Em outro depoimento, Moacyr Scliar, mesmo que de forma generalizante, ao comentar o grupo progressista gaúcho do qual fazia parte seu tio Henrique, entende que a perspectiva de militância de grandes parcelas judaicas europeias dentro de ideais socialistas era feita “não da maneira maquiavélica que daria origem ao stalinismo, mas à luz de uma tradição ética que, vinda dos profetas bíblicos, pode ser ainda detectada na obra do jovem Marx”.

É bem provável que esta seja a fonte dos livros que o autor escreveu sobre ética judaica, entre os quais se destaca o premiado O centauro no jardim. Uma narrativa ao mesmo tempo realista e fantástica, onde o protagonista busca a verdadeira natureza do ser humano e sua luta contra a alienação.

Mas o autor não esquece a temática brasileira representada por Uma história farroupilha (2004), em que o mais longo conflito interno da nossa história serve de palco para a conquista e colonização de áreas ainda pouco exploradas do território gaúcho, com ênfase na decisiva contribuição dos povos imigrantes para a riqueza cultural e sócio-econômica do Brasil.

Em Mês de cães danados (1977) narra a saga de um estancieiro dos pampas cuja vida atribulada o leva à sarjeta de Porto Alegre. O pano de fundo são os dias tensos da renúncia do presidente Jânio Quadros, a crise institucional instalada e o papel de Leonel Brizola nos dias que antecedem a posse de João Goulart na presidência.

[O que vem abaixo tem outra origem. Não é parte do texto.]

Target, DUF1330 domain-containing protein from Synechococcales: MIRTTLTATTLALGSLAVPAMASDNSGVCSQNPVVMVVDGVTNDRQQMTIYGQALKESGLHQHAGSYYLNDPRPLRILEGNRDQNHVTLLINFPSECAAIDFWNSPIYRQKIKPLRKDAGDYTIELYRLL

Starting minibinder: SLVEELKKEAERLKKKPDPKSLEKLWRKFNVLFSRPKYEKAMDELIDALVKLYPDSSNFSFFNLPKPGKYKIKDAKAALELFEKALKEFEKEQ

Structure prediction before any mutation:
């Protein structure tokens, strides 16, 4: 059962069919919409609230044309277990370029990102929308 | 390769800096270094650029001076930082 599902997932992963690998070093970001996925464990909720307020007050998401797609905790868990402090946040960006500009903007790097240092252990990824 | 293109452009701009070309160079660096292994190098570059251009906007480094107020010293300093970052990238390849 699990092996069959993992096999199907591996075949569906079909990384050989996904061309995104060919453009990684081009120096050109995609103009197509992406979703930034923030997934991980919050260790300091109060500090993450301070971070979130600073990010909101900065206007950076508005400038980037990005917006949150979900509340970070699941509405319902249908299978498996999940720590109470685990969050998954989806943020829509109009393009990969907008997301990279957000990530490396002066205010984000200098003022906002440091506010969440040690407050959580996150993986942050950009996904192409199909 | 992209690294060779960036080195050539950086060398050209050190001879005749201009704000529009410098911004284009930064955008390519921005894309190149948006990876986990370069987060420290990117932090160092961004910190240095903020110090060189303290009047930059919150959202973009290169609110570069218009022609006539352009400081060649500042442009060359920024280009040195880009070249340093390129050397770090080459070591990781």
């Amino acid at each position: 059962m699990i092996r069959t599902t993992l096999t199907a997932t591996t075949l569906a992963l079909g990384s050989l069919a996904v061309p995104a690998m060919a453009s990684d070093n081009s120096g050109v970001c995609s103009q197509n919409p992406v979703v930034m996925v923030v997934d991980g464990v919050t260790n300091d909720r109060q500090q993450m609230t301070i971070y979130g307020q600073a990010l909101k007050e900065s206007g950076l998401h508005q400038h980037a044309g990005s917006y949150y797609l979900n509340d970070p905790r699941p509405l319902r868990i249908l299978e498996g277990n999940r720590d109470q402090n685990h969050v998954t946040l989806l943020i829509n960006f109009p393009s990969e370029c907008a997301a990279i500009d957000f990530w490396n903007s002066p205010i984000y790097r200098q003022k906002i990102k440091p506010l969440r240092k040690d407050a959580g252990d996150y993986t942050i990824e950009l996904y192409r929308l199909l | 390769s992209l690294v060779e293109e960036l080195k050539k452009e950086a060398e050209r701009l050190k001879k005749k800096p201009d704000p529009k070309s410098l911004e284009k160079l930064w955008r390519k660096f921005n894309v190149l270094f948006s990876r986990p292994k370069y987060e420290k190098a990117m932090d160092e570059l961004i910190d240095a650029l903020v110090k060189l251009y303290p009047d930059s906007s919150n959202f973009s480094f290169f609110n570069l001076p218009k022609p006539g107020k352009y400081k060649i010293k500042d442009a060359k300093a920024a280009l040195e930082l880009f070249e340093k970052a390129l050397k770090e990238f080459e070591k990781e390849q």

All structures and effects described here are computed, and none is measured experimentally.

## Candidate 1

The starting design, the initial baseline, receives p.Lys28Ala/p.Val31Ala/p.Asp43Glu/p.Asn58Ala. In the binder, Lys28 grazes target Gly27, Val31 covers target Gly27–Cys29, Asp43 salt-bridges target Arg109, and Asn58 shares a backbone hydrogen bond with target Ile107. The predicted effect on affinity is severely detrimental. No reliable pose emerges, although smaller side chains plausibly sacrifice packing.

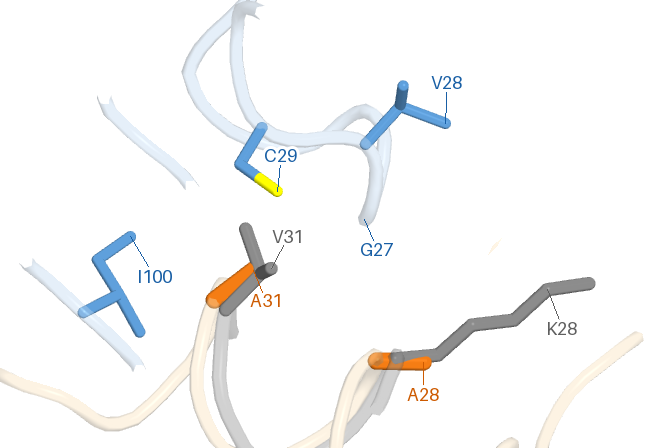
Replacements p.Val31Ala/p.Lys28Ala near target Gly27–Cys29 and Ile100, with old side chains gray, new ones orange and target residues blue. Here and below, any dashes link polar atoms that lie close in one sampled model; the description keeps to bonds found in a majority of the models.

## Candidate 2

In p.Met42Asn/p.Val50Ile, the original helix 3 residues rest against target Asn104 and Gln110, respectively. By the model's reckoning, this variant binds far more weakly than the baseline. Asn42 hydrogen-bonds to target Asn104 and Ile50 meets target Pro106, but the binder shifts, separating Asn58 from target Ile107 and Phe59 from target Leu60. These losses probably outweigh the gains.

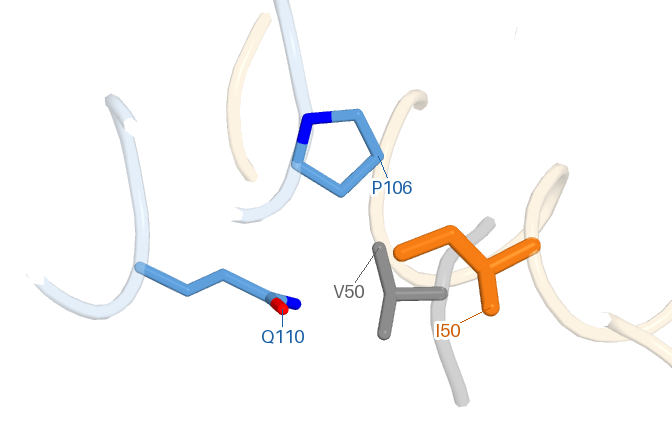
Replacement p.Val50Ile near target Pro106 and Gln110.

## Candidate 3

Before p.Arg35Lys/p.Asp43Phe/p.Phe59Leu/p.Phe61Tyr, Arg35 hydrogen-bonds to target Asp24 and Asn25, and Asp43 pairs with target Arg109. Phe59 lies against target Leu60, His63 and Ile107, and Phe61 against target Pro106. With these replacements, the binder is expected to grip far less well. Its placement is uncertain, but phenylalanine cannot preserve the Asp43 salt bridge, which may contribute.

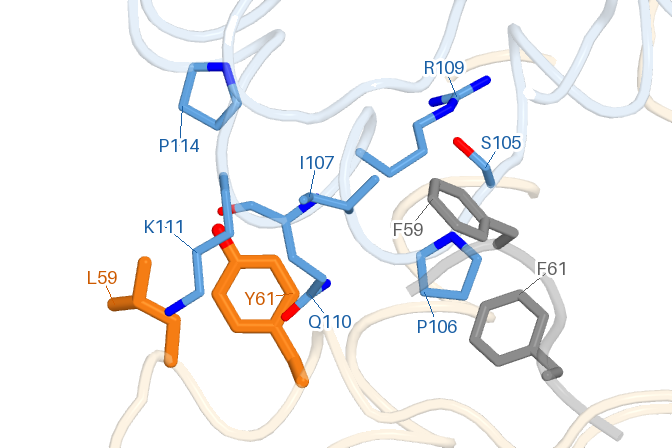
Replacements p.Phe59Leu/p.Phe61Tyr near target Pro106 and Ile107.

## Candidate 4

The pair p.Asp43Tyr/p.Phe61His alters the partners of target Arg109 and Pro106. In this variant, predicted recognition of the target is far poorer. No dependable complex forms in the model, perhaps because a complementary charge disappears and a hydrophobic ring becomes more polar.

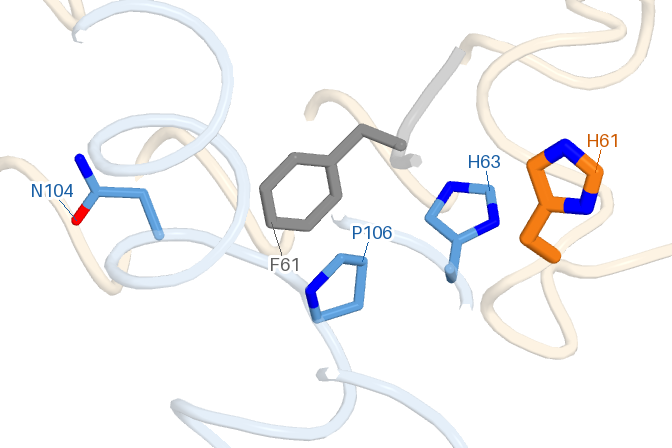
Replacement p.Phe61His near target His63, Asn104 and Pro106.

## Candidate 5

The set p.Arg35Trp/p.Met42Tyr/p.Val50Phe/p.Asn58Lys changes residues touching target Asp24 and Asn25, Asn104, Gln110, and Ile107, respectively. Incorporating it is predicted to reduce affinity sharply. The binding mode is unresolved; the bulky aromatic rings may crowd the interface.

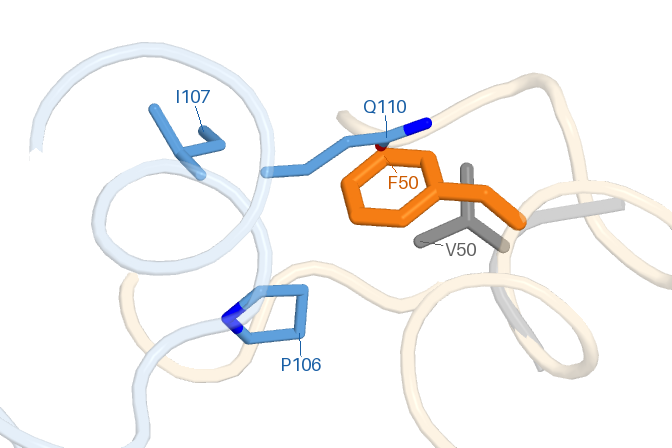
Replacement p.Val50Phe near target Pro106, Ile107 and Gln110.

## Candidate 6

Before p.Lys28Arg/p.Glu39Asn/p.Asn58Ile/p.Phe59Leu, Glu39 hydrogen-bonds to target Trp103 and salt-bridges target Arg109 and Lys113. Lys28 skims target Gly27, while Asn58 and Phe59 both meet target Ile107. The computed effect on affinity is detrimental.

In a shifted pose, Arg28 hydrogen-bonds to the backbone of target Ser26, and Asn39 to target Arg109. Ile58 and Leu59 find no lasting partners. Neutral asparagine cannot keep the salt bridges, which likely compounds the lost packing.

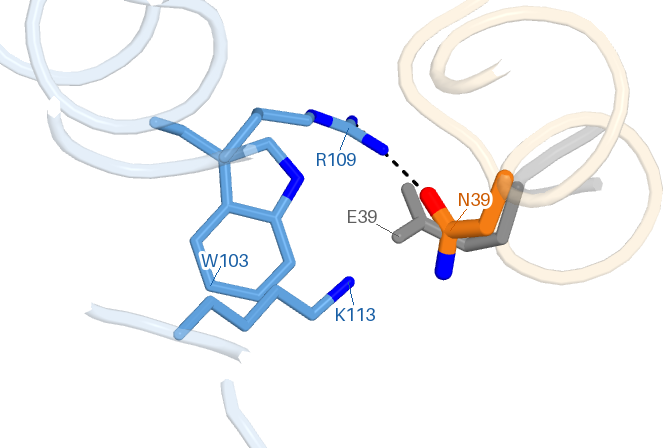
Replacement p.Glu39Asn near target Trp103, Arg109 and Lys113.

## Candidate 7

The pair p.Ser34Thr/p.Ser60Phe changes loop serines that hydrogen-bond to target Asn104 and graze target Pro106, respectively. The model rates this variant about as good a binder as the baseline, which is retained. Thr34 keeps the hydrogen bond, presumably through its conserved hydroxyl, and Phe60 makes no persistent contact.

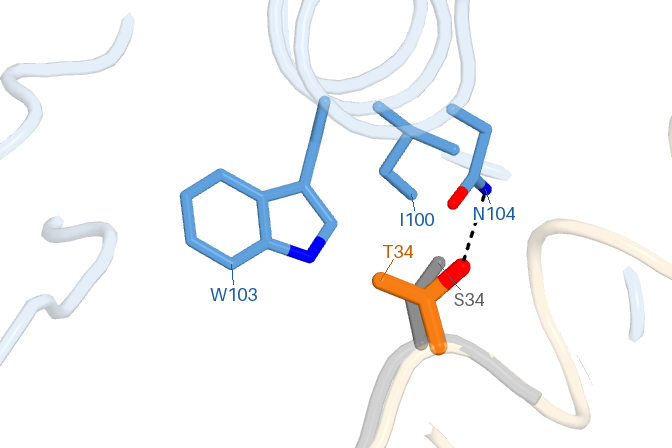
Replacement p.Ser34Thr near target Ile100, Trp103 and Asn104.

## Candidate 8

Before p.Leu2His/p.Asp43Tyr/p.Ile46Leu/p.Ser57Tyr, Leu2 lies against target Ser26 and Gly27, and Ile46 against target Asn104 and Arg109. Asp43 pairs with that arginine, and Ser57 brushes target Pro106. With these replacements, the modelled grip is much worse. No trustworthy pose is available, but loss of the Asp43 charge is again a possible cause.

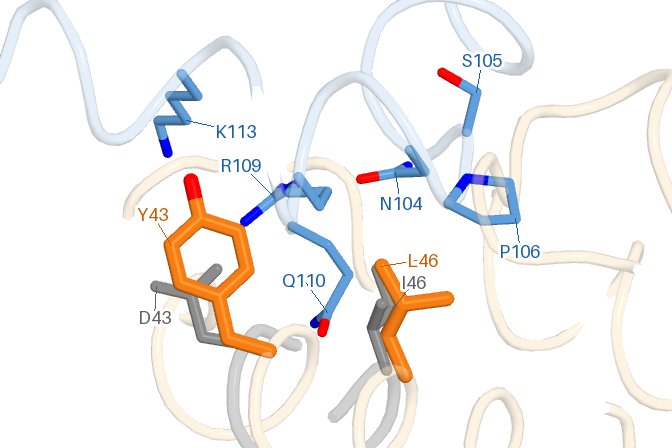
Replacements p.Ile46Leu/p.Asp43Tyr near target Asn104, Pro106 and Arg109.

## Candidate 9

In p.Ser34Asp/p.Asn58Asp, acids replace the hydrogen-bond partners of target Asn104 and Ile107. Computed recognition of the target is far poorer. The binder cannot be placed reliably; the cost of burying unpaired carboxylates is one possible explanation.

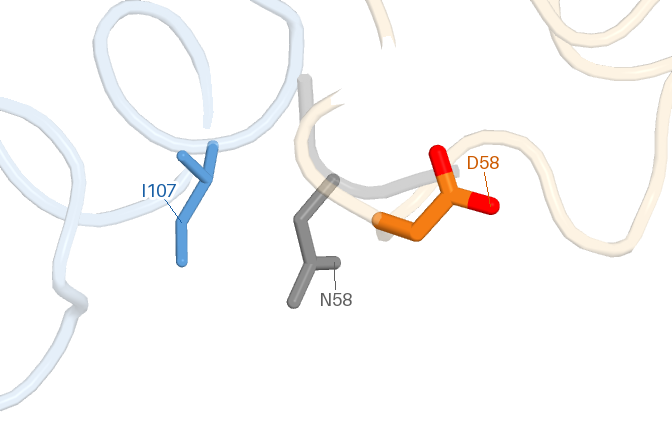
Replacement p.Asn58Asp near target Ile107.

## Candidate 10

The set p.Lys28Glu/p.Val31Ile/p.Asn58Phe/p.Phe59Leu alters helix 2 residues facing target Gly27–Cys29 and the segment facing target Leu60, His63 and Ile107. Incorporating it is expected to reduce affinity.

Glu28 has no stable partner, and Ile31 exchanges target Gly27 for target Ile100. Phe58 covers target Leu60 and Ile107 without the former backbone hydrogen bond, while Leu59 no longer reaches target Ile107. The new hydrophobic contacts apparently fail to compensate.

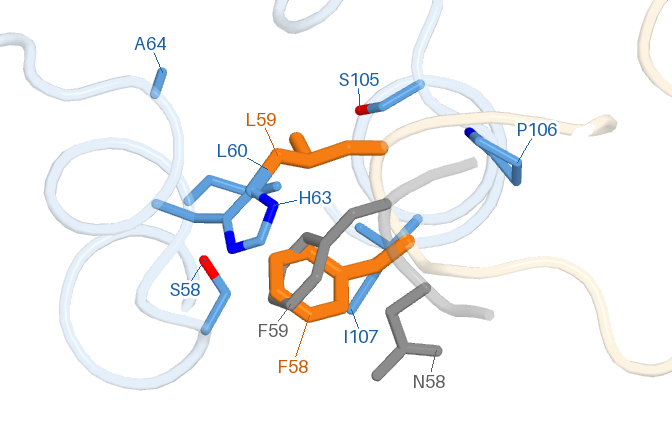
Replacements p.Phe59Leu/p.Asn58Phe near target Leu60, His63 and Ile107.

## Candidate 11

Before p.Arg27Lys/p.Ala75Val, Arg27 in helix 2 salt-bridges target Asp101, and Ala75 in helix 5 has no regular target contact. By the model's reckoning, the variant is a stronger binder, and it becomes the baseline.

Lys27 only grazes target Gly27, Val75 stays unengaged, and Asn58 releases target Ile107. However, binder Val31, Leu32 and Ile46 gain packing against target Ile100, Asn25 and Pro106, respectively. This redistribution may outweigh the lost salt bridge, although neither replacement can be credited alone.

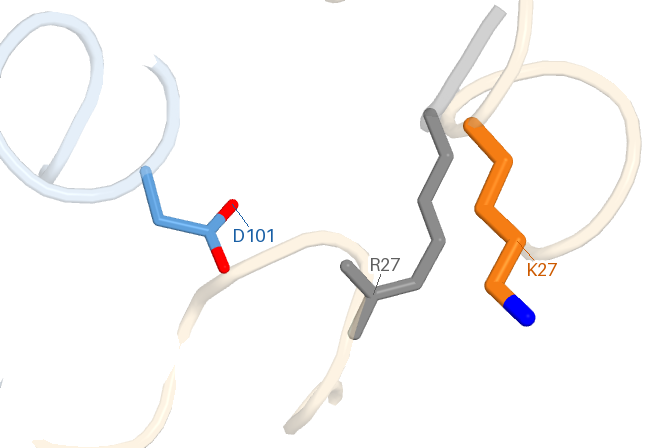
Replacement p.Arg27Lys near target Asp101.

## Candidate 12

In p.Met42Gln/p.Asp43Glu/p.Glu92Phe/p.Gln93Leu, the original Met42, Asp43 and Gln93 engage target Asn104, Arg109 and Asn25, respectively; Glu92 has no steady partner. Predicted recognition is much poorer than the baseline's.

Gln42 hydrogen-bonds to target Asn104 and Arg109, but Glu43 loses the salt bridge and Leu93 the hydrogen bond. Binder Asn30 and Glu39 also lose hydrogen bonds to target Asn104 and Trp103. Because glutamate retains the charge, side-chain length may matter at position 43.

Os vendilhões do Templo (2006) tem início com a parábola cristã da Antiguidade que trata das relações entre crença e poder, interesses e ideais. Mas de forma emblemática a história culmina no Brasil dos primeiros anos do século 21. Embora seja denunciada a corrupção numa pequena cidade gaúcha, o livro vem à tona em tempos de “mensalão”.

A majestade do Xingu (1997) talvez seja a síntese de tudo que tocava mais de perto o coração de Scliar. É uma homenagem a Noel Nutels, imigrante judeu, grande sanitarista, vinculado ao PCB, que consagrou sua vida a cuidar dos indígenas brasileiros.

Mas a grande surpresa é seu último romance, de temática genuinamente brasileira, Eu vos abraço, milhões (2010). O texto envolve, direta e indiretamente, personagens e delírios da cultura política comunista no Brasil; um deles em especial: Astrojildo Pereira. Apesar disso, o livro é construído à maneira da maioria das obras de escritores judeus que se expressavam em ídish, constituídas de narrativas centradas num único personagem, na forma de monólogos, sendo Scholem Aleichem o grande mestre do gênero. Têvie, o leiteiro é composto por vários contos concebidos como monólogos, em que o personagem Têvie se dirige a Scholem Aleichem para lhe narrar todas as suas atribulações ao longo da vida, e se inicia com uma carta do personagem ao escritor. E o personagem de Scliar escreve uma carta para o neto relatando episódios de sua longa vida num monólogo.

Levando-se em conta que Scholem Aleichem escreveu um conto chamado Se eu fosse Rothschild e Scliar tem um conto com o mesmo nome, o humor no meio da desgraça dos seus personagens preferidos, os gauche da vida, vislumbra-se a tradição do conto judaico na literatura brasileira.

 

Dina Lida Kinoshita, professora doutora, é membro dos Amigos Brasileiros do PAZ AGORA e do Conselho da Cátedra UNESCO de Educação para a Paz, Direitos Humanos, Democracia e Tolerância – IEA USP.